On 7/10/2025 4:34 AM, David Brown wrote:

On 10/07/2025 04:28, BGB wrote:

On 7/9/2025 4:41 AM, David Brown wrote:

On 09/07/2025 04:39, BGB wrote:

On 7/2/2025 8:10 AM, Kaz Kylheku wrote:

On 2025-07-02, Alexis <[email protected]> wrote:

...

Please don't call this "traditional behaviour" of compilers - be
honest, and call it limited optimisation and dumb translation.  And
don't call it "code that assumes traditional behaviour" - call it
"code written by people who don't really understand the language".
Code which assumes you can do "extern float x; unsigned int * p =
(unsigned int *) &x;" is broken code.  It always has been, and always
will be - even if it does what the programmer wanted on old or limited
compilers.

There were compilers in the 1990's that did type-based alias analysis,
and many other "modern" optimisations - I have used at least one.

Either way, MSVC mostly accepts this sorta code.

I remember reading in a MSVC blog somewhere that they had no plans to
introduce type-based alias analysis in the compiler. The same blog
article announced their advanced new optimisations that treat signed
integer overflow as undefined behaviour and explained that they'd being
doing that for years in a few specific cases. I think it is fair to
assume there is a strong overlap between the programmers who think MSVC,
or C and C++ in general, have two's complement wrapping of signed
integers when the hardware supports it, as those who think pointer casts
let you access any data.

And despite the blog, I don't believe MSVC will be restricted that way indefinitely. After all, they encourage the use of clang/llvm for C programming, and that does do type-based alias analysis and optimisation.

The C world is littered with code that "used to work" or "works when optimisation is not used" because it relied on shite like this -
unwarranted assumptions about limitations in compiler technology.

Also I think a lot of this code was originally written for compilers
like Watcom C and similar.

Have noted that there are some behavioral inconsistencies, for example:
Some old code seems to assumes that x<<y, y always shifts left but
modulo to the width of the type. Except, when both x and y are constant,
code seems to expect it as if it were calculated with a wider type, and
where negative shifts go in the opposite direction, ... with the result
then being converted to the final type.

Meanwhile, IIRC, GCC and Clang raise an error if trying to do a large or negative shift.
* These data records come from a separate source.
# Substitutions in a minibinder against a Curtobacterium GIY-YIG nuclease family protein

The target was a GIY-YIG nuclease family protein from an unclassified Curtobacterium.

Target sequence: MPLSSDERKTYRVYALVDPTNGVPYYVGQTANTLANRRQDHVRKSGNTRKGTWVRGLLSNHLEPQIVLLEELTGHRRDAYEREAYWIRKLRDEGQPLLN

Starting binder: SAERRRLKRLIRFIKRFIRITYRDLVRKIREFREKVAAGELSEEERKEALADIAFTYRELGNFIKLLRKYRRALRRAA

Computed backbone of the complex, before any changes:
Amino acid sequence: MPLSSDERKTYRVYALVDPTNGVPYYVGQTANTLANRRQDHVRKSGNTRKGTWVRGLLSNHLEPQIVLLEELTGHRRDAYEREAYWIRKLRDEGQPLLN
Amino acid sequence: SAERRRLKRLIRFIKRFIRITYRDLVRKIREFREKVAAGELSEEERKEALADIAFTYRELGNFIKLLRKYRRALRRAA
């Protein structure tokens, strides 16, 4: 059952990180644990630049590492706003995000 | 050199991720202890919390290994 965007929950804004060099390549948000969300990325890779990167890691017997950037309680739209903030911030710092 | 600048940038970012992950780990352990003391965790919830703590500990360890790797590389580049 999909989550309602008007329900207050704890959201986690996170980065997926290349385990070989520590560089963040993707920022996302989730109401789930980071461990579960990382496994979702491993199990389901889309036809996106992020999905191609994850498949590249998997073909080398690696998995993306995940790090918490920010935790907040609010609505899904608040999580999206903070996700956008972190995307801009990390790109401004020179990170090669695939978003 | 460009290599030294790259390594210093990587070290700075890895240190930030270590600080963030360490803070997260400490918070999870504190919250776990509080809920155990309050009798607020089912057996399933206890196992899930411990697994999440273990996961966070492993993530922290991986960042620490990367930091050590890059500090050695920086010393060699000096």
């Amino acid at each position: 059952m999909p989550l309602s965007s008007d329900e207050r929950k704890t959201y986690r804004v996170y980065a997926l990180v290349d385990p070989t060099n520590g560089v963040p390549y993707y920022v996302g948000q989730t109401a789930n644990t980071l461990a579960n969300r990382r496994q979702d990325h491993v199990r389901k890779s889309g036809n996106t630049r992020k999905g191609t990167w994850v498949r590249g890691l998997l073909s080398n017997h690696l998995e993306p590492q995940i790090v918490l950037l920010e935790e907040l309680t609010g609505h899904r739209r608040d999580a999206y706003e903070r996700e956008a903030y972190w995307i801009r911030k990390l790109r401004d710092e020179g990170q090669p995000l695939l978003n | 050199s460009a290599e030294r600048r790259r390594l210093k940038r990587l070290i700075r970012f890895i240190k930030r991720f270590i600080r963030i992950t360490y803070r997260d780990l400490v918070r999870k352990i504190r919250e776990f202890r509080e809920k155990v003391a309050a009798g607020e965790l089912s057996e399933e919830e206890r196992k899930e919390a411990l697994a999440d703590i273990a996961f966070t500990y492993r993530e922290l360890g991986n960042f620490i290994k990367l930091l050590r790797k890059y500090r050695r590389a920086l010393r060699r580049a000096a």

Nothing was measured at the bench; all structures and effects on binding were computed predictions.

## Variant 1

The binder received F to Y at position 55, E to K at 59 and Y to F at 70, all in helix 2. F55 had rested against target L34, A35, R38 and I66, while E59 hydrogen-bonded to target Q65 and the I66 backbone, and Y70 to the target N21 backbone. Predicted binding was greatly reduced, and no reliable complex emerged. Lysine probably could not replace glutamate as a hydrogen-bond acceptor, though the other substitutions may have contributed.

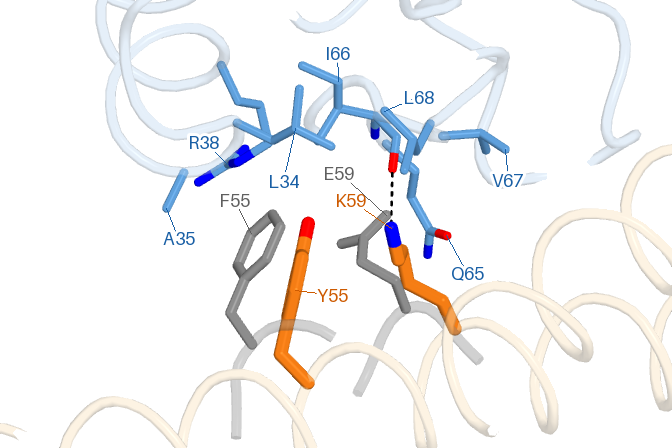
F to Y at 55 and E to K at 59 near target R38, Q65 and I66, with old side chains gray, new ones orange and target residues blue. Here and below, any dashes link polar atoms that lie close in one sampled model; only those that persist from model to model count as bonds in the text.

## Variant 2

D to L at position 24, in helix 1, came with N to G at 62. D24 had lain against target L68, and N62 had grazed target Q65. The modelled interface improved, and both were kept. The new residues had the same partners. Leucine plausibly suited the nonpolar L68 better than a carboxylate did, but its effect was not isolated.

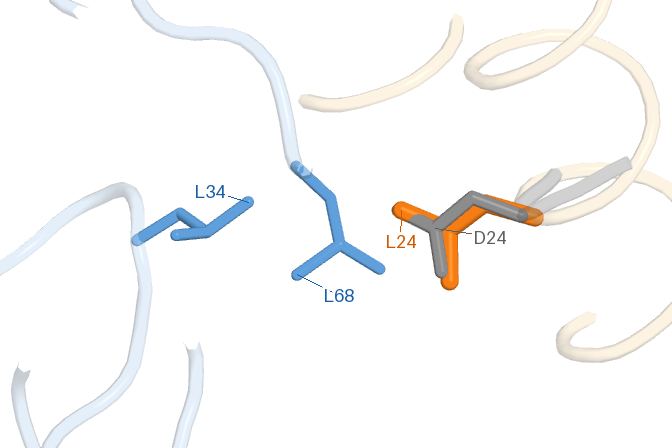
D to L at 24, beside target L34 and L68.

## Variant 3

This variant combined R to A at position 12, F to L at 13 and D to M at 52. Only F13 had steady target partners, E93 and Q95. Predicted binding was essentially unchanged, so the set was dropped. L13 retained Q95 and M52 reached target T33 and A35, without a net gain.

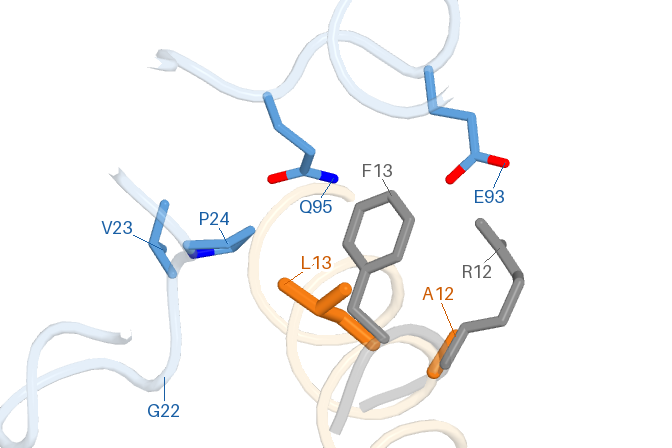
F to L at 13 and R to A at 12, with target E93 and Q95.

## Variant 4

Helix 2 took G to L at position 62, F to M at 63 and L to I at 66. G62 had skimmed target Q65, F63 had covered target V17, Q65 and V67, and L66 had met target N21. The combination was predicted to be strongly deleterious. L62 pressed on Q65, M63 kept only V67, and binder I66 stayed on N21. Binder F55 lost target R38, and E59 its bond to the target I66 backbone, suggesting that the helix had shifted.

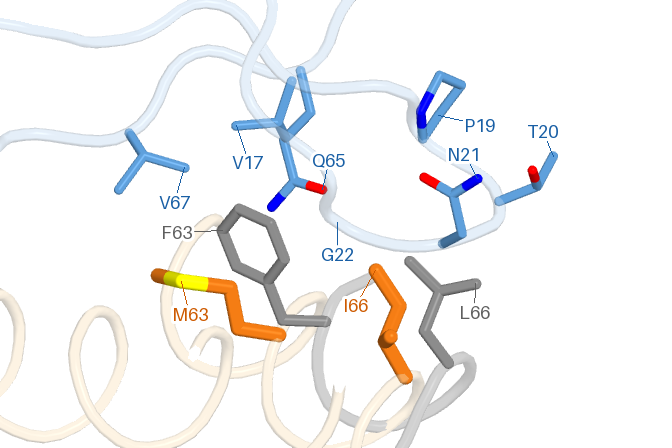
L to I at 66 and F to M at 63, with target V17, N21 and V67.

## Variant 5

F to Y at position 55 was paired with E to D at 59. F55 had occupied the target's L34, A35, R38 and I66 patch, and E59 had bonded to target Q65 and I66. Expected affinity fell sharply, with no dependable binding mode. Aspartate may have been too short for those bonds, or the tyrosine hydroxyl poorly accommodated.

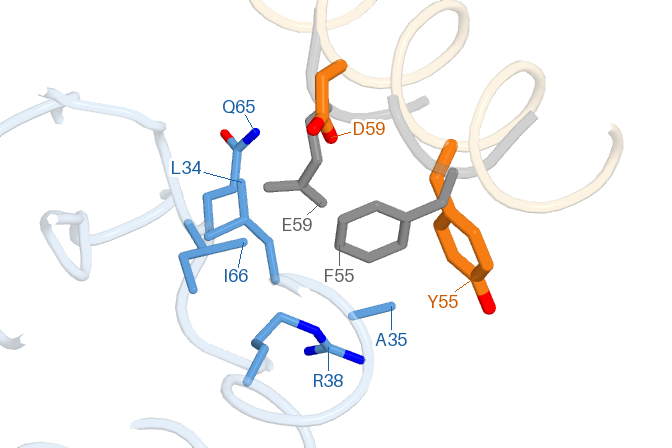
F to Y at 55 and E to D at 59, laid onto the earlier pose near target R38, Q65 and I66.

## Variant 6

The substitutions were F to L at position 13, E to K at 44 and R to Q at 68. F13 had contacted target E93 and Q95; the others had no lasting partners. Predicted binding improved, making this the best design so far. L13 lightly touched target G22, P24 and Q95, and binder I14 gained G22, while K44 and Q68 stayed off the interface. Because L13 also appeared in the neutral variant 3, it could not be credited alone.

MSVC will warn if the shift is large or negative.

Though, in most cases, if the shift is larger than the width of the
type, or negative, it is usually a programming error.

It's okay to be conservative in a compiler (especially when high
optimisation is really difficult!).  It's okay to have command-line
switches or pragmas to support additional language semantics such as
supporting access via any lvalue type, or giving signed integer
arithmetic two's complement wrapping behaviour.  It's okay to make
these the defaults.

But it is not okay to encourage code to make these compiler-specific
assumptions without things like a pre-processor check for the specific
compiler and pragmas to explicitly set the required compiler switches.
It is not okay to excuse bad code as "traditional style" - that's an
insult to people who have been writing good C code for decades.
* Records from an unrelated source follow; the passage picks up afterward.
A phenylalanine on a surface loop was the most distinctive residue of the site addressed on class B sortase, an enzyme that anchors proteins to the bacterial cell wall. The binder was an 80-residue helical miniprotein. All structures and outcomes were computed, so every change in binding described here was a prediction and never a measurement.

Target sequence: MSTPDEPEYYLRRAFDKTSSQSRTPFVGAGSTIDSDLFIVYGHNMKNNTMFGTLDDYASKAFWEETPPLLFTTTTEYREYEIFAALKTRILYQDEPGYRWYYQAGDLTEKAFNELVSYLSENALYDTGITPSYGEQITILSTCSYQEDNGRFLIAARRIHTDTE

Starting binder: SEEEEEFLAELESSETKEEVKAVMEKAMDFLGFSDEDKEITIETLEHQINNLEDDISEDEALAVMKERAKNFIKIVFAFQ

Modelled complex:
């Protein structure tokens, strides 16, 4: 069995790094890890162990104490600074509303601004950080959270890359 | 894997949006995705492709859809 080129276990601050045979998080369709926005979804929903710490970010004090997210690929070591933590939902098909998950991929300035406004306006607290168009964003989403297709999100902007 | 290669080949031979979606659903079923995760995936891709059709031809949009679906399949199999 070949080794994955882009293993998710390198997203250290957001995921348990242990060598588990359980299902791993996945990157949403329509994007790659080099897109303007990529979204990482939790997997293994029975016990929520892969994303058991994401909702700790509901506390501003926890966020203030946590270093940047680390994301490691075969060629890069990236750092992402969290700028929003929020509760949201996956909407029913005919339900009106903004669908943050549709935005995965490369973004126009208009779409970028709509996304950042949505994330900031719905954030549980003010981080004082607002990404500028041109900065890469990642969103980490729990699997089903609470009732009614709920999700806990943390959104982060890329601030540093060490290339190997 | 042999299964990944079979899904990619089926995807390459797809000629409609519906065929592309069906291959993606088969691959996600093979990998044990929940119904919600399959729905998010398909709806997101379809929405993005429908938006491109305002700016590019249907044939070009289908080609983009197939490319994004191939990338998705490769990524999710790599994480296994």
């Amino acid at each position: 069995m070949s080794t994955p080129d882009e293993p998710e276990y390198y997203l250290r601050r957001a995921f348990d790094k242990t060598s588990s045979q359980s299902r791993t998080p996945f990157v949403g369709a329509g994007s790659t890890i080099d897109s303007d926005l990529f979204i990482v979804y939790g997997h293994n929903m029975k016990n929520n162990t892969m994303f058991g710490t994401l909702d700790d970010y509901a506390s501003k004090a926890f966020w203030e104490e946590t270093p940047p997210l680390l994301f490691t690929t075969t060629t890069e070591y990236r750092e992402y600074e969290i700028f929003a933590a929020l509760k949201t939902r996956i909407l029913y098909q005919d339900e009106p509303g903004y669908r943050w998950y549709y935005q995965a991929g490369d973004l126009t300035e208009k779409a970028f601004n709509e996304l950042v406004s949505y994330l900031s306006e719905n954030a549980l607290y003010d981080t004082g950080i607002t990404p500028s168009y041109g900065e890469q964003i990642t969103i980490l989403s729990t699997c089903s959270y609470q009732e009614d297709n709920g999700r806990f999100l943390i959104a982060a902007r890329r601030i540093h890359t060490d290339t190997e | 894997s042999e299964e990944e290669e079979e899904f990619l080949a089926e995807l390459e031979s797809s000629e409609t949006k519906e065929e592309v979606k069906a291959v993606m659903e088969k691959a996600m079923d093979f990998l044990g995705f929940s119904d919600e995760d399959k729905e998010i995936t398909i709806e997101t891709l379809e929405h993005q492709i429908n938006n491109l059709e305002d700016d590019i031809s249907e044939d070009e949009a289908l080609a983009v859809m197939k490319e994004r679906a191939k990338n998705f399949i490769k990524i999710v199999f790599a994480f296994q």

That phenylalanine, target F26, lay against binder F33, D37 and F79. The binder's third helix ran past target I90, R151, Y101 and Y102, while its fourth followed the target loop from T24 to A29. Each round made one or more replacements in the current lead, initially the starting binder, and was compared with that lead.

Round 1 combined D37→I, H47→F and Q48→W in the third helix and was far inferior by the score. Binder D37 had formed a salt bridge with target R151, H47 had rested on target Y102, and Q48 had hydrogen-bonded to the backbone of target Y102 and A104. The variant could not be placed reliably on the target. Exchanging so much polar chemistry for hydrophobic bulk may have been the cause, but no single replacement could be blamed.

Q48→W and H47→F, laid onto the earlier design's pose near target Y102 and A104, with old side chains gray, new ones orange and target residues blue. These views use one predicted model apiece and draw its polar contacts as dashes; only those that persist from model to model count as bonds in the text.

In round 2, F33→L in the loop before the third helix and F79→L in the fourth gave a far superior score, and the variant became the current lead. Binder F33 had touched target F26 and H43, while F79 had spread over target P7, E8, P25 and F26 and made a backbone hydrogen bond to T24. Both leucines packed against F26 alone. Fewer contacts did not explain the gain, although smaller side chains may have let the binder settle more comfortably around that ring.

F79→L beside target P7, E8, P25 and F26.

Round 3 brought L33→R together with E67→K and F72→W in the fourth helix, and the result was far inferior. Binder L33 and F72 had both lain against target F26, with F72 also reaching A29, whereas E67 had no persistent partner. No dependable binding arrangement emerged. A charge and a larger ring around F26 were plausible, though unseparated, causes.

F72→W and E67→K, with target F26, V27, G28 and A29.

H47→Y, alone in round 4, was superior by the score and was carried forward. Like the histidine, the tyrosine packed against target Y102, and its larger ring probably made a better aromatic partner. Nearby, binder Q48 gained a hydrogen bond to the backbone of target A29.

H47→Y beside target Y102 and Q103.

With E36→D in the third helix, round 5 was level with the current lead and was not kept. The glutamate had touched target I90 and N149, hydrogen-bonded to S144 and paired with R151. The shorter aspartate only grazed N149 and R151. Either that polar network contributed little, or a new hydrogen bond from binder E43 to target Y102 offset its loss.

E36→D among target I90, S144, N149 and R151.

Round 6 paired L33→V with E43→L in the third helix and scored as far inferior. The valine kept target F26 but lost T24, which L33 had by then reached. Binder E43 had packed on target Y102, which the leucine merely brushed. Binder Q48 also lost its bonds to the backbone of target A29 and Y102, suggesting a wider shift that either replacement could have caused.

A lot of the code I have seen from the 90s was written this way.

Yes. A lot code from the 90's was written badly. A lot of code today
is written badly. Just because a lot of code was, and still is, written
that way does not stop it being bad code.

Though, a lot of it comes from a few major sources:
  id Software;
    Can mostly be considered "standard" practice,
    along with maybe Linux kernel, ...
  Apogee Software
    Well, some of this code is kinda bad.
    This code tends to be dominated by global variables.
    Also treating array bounds as merely a suggestion.
  Raven Software
    Though, most of this was merely modified ID Software code.

Early on, I think I also looked a fair bit at the Linux kernel, and also
some of the GNU shell utilities and similar (though, the "style" was
very different vs either the Linux kernel or ID code).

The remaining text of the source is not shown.